MrsF my leielismy, zarowno pierwsza jak i druga ( w zaleznosci od tego kto podroz finansowal;-)) i powiem, ze dla takiego malca jesli chodzi o komfort roznicy nie ma (jest za to spora dla rodzicow:-)). Ja przyznam, ze bardziej stresowalam sie tym lotem w biznes niz normalnym bo w sumie balam sie, ze jak by maly plakal to pasazerowie patrzyli by krzywym okiem - w koncu placa za komfort i spokoj. No ale bylo ok za kazdym razem. Zreszta w Europie to wogole nie inwestowalabym w pierwsza klase bo procz siedzenia z przodu, lepszego jedzenia i normalnych sztuccy to roznicy zbytniej nie ma ;-):-) A co do kontroli paszportowej i calego tego harmidru to malca wogole to nie dotyka - jedynie jesli akurat usnal ci w wozku/foteliku to fakt, ze trzeba go wyjac by przeswietlic wozek jest nieco uciazliwy. Ja po pierwszej podrozy z wozkiem - latam juz tylko i wylacznie z nosidelkiem/chusta (a wozek jak biore to od razu oddaje z bagazem) - co znacznie ulatwia sprawe (nawet jak chcesz pospacerowac po samolocie z malym to masz rece wolne zeby sie przytrzymac itp. ) A tak wogole to nie ma sie czego obawiac bo nawet jak James bedzie mial ochote sobie pokrzyczec to i tak nikt nie zwroci na to uwagi :-) Bedzie dobrze.

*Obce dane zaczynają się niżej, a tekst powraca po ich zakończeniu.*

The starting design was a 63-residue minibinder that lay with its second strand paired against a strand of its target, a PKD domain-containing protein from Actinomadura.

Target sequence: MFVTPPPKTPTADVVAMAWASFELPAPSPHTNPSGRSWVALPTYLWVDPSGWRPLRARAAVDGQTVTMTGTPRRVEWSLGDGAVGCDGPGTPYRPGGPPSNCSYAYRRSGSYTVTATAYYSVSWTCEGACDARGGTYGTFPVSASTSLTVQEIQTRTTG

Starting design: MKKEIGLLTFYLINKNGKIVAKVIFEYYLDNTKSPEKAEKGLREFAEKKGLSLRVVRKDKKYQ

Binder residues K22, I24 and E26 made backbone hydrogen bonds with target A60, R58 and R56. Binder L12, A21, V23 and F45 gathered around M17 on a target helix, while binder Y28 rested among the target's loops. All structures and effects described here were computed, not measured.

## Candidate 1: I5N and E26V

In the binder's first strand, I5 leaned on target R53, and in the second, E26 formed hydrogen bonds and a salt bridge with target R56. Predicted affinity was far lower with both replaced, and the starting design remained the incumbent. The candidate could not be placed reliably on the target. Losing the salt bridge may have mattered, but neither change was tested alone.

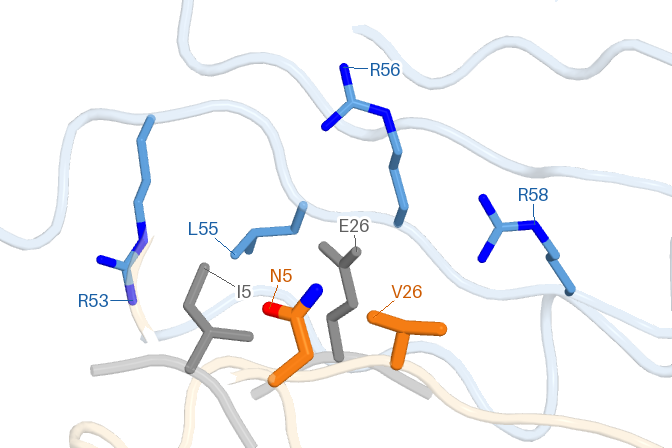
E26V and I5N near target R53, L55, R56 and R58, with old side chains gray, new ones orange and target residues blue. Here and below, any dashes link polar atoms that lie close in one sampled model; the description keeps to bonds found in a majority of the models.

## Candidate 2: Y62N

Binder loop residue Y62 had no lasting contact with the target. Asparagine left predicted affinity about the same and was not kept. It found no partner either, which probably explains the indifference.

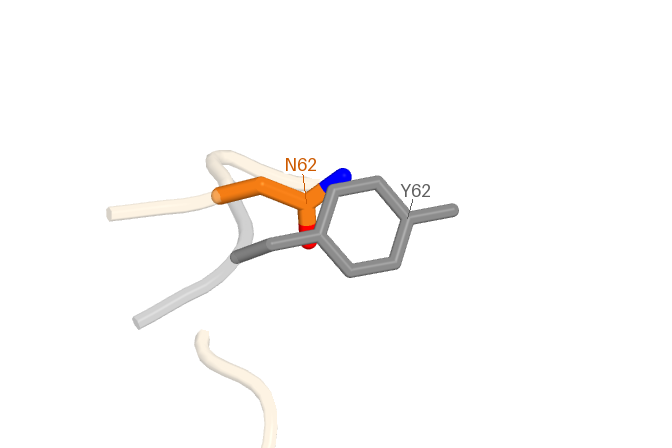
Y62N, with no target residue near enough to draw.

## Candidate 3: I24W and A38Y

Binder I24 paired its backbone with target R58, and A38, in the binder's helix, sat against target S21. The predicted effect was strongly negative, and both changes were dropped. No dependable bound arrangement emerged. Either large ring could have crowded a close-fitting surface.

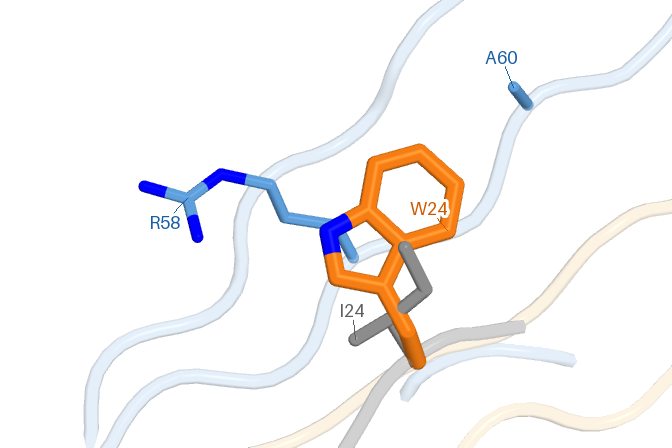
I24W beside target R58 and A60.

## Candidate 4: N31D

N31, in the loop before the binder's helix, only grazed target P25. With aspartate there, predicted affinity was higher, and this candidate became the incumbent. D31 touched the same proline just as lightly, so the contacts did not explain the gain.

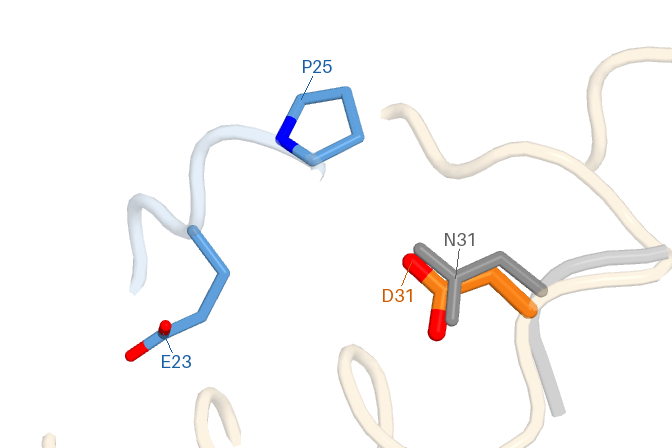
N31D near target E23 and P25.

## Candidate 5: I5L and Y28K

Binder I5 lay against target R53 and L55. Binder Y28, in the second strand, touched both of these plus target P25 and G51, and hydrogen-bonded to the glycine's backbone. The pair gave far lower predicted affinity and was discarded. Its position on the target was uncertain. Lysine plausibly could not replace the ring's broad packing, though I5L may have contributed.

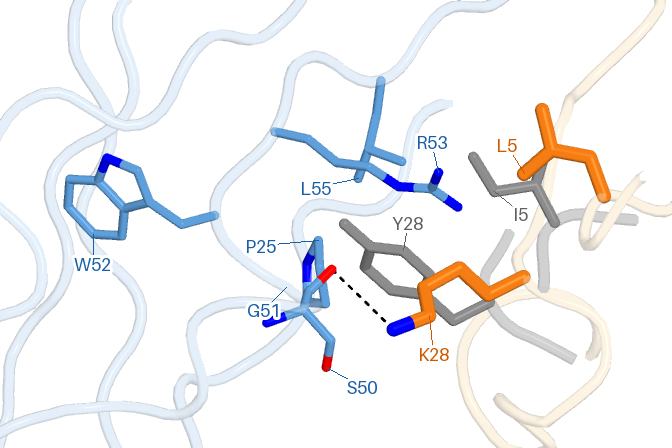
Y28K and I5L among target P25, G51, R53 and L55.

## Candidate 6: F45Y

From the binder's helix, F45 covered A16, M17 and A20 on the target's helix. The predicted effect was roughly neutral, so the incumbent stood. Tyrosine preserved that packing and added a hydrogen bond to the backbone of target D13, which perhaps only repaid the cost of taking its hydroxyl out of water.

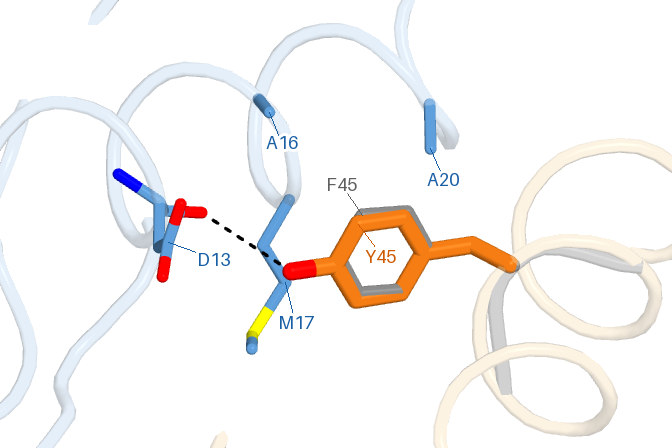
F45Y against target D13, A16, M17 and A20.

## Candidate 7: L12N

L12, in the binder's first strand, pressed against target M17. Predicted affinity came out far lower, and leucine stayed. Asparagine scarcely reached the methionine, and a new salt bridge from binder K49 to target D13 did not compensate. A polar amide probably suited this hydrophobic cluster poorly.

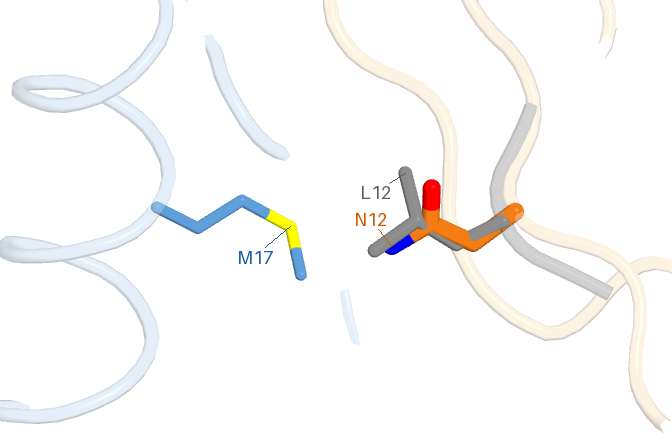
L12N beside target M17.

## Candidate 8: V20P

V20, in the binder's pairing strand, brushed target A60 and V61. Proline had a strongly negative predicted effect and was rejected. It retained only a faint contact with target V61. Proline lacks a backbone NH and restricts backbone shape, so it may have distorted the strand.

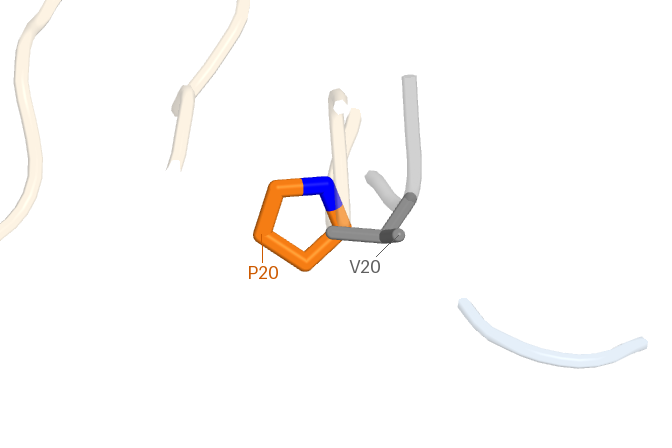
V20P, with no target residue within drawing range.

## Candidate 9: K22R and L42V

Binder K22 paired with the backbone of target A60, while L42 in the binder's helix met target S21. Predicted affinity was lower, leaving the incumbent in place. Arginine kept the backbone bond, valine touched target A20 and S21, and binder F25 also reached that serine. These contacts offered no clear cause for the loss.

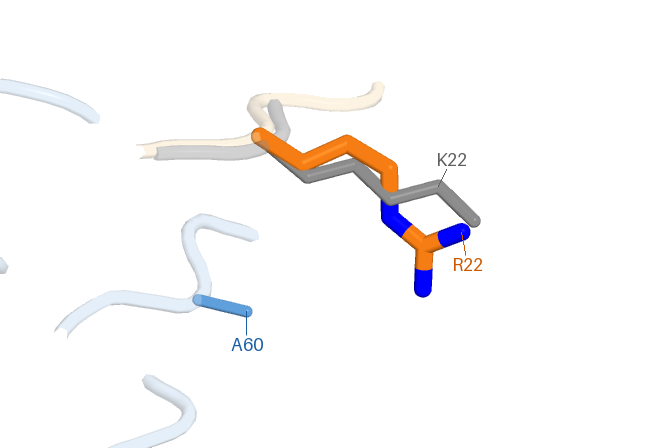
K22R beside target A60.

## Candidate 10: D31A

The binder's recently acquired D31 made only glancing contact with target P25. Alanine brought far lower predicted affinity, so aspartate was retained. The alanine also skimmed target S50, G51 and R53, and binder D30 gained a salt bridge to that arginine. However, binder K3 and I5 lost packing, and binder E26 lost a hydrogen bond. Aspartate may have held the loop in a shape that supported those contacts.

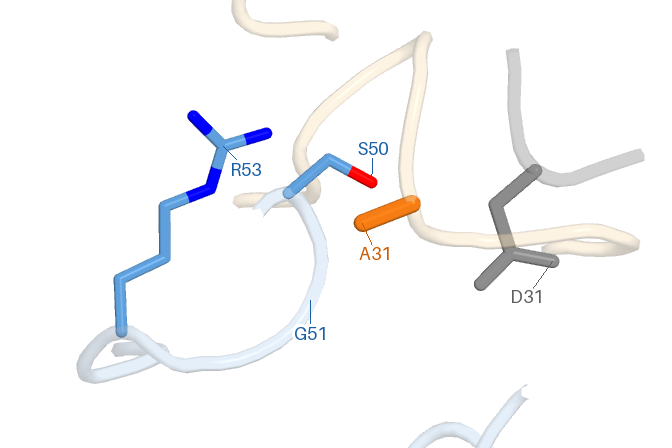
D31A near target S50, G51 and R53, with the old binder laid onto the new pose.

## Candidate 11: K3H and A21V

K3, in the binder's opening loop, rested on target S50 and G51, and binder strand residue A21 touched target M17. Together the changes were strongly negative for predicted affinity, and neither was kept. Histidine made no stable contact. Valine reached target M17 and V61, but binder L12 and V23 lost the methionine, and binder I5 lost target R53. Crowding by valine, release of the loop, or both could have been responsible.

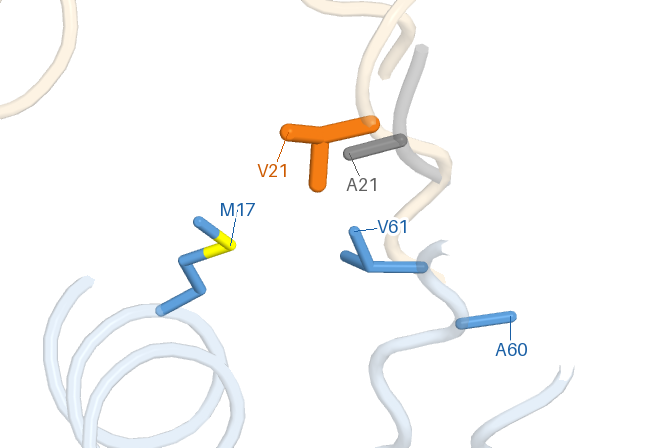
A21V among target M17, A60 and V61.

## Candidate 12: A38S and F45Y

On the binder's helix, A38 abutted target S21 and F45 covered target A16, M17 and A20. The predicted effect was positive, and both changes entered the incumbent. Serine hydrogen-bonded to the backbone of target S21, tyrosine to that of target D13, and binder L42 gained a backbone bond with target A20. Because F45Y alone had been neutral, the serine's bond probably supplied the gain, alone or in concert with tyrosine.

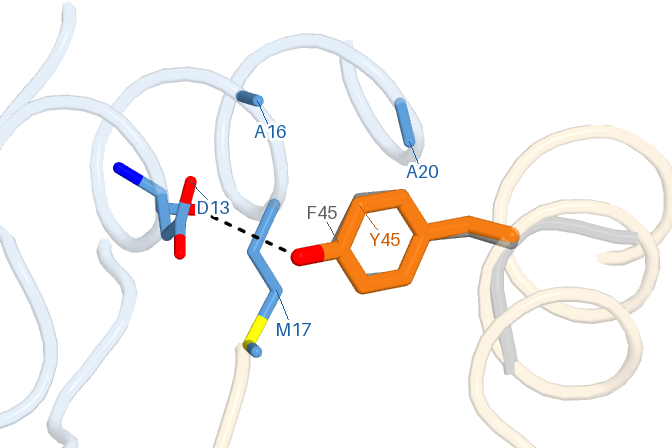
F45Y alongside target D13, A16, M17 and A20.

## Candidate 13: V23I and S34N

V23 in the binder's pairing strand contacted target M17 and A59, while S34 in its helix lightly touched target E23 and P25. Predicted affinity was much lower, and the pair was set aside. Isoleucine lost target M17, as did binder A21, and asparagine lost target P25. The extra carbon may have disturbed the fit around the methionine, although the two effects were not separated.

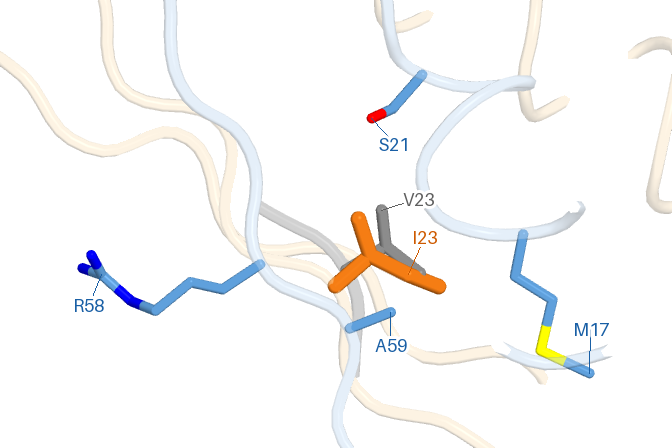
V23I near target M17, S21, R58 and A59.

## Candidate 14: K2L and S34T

Aha mleko i butle z woda tez zawsze mam ze soba - tak w razie czego. Ale najlepszy sposob to jednak przytulic do piersi i tak ululac szkraba:-)
Niekat my tez dzisiaj na wizyte - ale u nas chyba szczepia dopiero w drugim miesiacu. Zreszta zobaczymy. No i ciekawa jestem jak tam Zoska przybiera - bo wyglada dorodnie:-)
Sabincia wspolczuje, ze masz tak ciezko i ze nie ma kto cie odciazyc. Jedyne pocieszenie, ze im dalej tym bedzie lepiej bo kolki nie trwaja wiecznie. Oby szybko sie polepszylo!
U nas dzis piekne slonce a Julek mi protestuje i zamiast na spacer chce bajke ogladac:-( Za pl godziny pewnie zmieni zdanie a za to Zoska zacznie krzyczec i na tym sie skonczy. Synchronizacja dwojki to chwilowo nasz najwiekszy problem.